# [What you need to do]
Please set down the data again exactly, minus the pictures.
━━━
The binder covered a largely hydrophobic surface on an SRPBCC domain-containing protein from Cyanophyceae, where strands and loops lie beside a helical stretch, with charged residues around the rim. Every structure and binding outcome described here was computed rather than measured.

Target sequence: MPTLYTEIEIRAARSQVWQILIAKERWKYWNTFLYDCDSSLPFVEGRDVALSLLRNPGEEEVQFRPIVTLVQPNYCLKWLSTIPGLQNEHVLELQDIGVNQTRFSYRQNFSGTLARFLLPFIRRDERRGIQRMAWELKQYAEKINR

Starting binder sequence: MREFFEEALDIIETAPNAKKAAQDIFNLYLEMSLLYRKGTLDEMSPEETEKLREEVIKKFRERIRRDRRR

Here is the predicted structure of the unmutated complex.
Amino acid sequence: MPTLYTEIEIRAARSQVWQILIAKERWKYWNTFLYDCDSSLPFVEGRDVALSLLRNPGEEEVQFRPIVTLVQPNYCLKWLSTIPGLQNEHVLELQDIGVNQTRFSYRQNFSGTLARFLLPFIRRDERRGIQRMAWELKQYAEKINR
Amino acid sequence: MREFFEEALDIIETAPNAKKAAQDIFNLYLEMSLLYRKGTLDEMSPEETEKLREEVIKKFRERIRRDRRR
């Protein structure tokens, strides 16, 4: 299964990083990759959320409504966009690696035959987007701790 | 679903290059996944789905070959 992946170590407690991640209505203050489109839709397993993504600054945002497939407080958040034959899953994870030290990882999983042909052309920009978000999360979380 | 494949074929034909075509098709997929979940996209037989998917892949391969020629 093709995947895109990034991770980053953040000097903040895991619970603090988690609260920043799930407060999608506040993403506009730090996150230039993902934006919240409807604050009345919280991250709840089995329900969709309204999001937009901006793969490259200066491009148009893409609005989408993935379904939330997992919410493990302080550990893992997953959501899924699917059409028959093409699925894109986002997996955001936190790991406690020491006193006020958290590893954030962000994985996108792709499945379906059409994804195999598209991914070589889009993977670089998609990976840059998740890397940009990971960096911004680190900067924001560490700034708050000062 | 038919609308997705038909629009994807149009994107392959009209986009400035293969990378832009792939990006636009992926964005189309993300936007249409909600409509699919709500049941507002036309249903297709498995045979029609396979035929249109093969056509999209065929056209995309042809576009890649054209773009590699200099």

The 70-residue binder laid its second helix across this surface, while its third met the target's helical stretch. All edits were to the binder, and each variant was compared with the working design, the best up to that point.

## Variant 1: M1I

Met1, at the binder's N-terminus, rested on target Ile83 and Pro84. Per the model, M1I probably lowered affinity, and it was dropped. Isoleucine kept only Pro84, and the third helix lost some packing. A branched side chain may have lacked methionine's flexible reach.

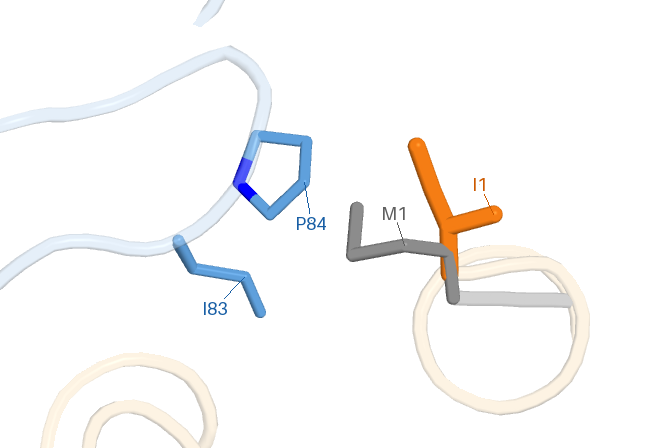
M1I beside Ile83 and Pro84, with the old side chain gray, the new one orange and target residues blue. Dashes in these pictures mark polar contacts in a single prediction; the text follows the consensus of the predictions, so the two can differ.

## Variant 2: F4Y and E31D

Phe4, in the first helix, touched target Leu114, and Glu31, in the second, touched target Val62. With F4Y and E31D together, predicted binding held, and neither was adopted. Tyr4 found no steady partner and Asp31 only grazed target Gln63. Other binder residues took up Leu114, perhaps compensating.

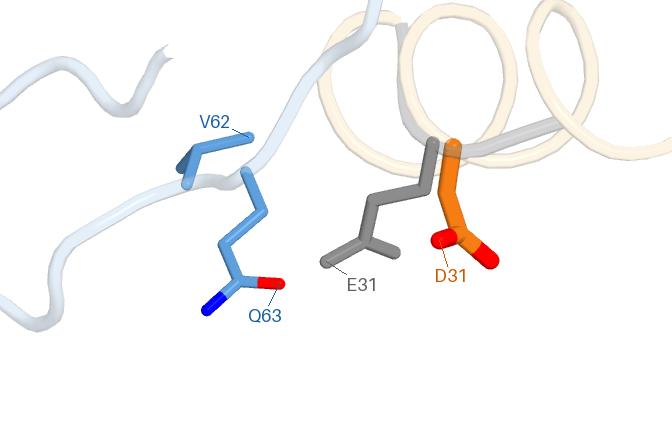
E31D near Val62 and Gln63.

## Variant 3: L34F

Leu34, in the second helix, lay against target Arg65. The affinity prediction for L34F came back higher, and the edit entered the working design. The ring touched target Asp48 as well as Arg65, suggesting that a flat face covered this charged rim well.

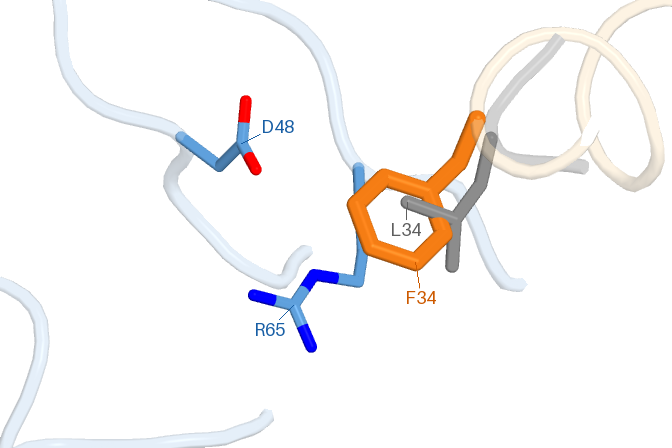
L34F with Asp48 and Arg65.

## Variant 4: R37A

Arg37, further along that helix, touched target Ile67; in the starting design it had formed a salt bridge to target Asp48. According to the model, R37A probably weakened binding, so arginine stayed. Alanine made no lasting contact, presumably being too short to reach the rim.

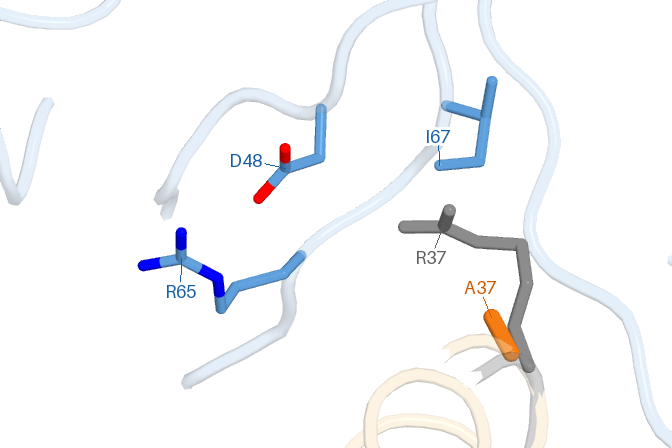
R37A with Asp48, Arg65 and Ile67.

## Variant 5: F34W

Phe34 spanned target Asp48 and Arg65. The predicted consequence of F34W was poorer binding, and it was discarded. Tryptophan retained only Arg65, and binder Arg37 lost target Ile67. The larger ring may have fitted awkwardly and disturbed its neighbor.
━━━
# [Response to this task]
The binder covered a largely hydrophobic surface on an SRPBCC domain-containing protein from Cyanophyceae, where strands and loops lie beside a helical stretch, with charged residues around the rim. Every structure and binding outcome described here was computed rather than measured.

Target sequence: MPTLYTEIEIRAARSQVWQILIAKERWKYWNTFLYDCDSSLPFVEGRDVALSLLRNPGEEEVQFRPIVTLVQPNYCLKWLSTIPGLQNEHVLELQDIGVNQTRFSYRQNFSGTLARFLLPFIRRDERRGIQRMAWELKQYAEKINR

Starting binder sequence: MREFFEEALDIIETAPNAKKAAQDIFNLYLEMSLLYRKGTLDEMSPEETEKLREEVIKKFRERIRRDRRR

Here is the predicted structure of the unmutated complex.
Amino acid sequence: MPTLYTEIEIRAARSQVWQILIAKERWKYWNTFLYDCDSSLPFVEGRDVALSLLRNPGEEEVQFRPIVTLVQPNYCLKWLSTIPGLQNEHVLELQDIGVNQTRFSYRQNFSGTLARFLLPFIRRDERRGIQRMAWELKQYAEKINR
Amino acid sequence: MREFFEEALDIIETAPNAKKAAQDIFNLYLEMSLLYRKGTLDEMSPEETEKLREEVIKKFRERIRRDRRR
């Protein structure tokens, strides 16, 4: 299964990083990759959320409504966009690696035959987007701790 | 679903290059996944789905070959 992946170590407690991640209505203050489109839709397993993504600054945002497939407080958040034959899953994870030290990882999983042909052309920009978000999360979380 | 494949074929034909075509098709997929979940996209037989998917892949391969020629 093709995947895109990034991770980053953040000097903040895991619970603090988690609260920043799930407060999608506040993403506009730090996150230039993902934006919240409807604050009345919280991250709840089995329900969709309204999001937009901006793969490259200066491009148009893409609005989408993935379904939330997992919410493990302080550990893992997953959501899924699917059409028959093409699925894109986002997996955001936190790991406690020491006193006020958290590893954030962000994985996108792709499945379906059409994804195999598209991914070589889009993977670089998609990976840059998740890397940009990971960096911004680190900067924001560490700034708050000062 | 038919609308997705038909629009994807149009994107392959009209986009400035293969990378832009792939990006636009992926964005189309993300936007249409909600409509699919709500049941507002036309249903297709498995045979029609396979035929249109093969056509999209065929056209995309042809576009890649054209773009590699200099």

The 70-residue binder laid its second helix across this surface, while its third met the target's helical stretch. All edits were to the binder, and each variant was compared with the working design, the best up to that point.

## Variant 1: M1I

Met1, at the binder's N-terminus, rested on target Ile83 and Pro84. Per the model, M1I probably lowered affinity, and it was dropped. Isoleucine kept only Pro84, and the third helix lost some packing. A branched side chain may have lacked methionine's flexible reach.

M1I beside Ile83 and Pro84, with the old side chain gray, the new one orange and target residues blue. Dashes in these pictures mark polar contacts in a single prediction; the text follows the consensus of the predictions, so the two can differ.

## Variant 2: F4Y and E31D

Phe4, in the first helix, touched target Leu114, and Glu31, in the second, touched target Val62. With F4Y and E31D together, predicted binding held, and neither was adopted. Tyr4 found no steady partner and Asp31 only grazed target Gln63. Other binder residues took up Leu114, perhaps compensating.

E31D near Val62 and Gln63.

## Variant 3: L34F

Leu34, in the second helix, lay against target Arg65. The affinity prediction for L34F came back higher, and the edit entered the working design. The ring touched target Asp48 as well as Arg65, suggesting that a flat face covered this charged rim well.

L34F with Asp48 and Arg65.

## Variant 4: R37A

Arg37, further along that helix, touched target Ile67; in the starting design it had formed a salt bridge to target Asp48. According to the model, R37A probably weakened binding, so arginine stayed. Alanine made no lasting contact, presumably being too short to reach the rim.

R37A with Asp48, Arg65 and Ile67.

## Variant 5: F34W

Phe34 spanned target Asp48 and Arg65. The predicted consequence of F34W was poorer binding, and it was discarded. Tryptophan retained only Arg65, and binder Arg37 lost target Ile67. The larger ring may have fitted awkwardly and disturbed its neighbor.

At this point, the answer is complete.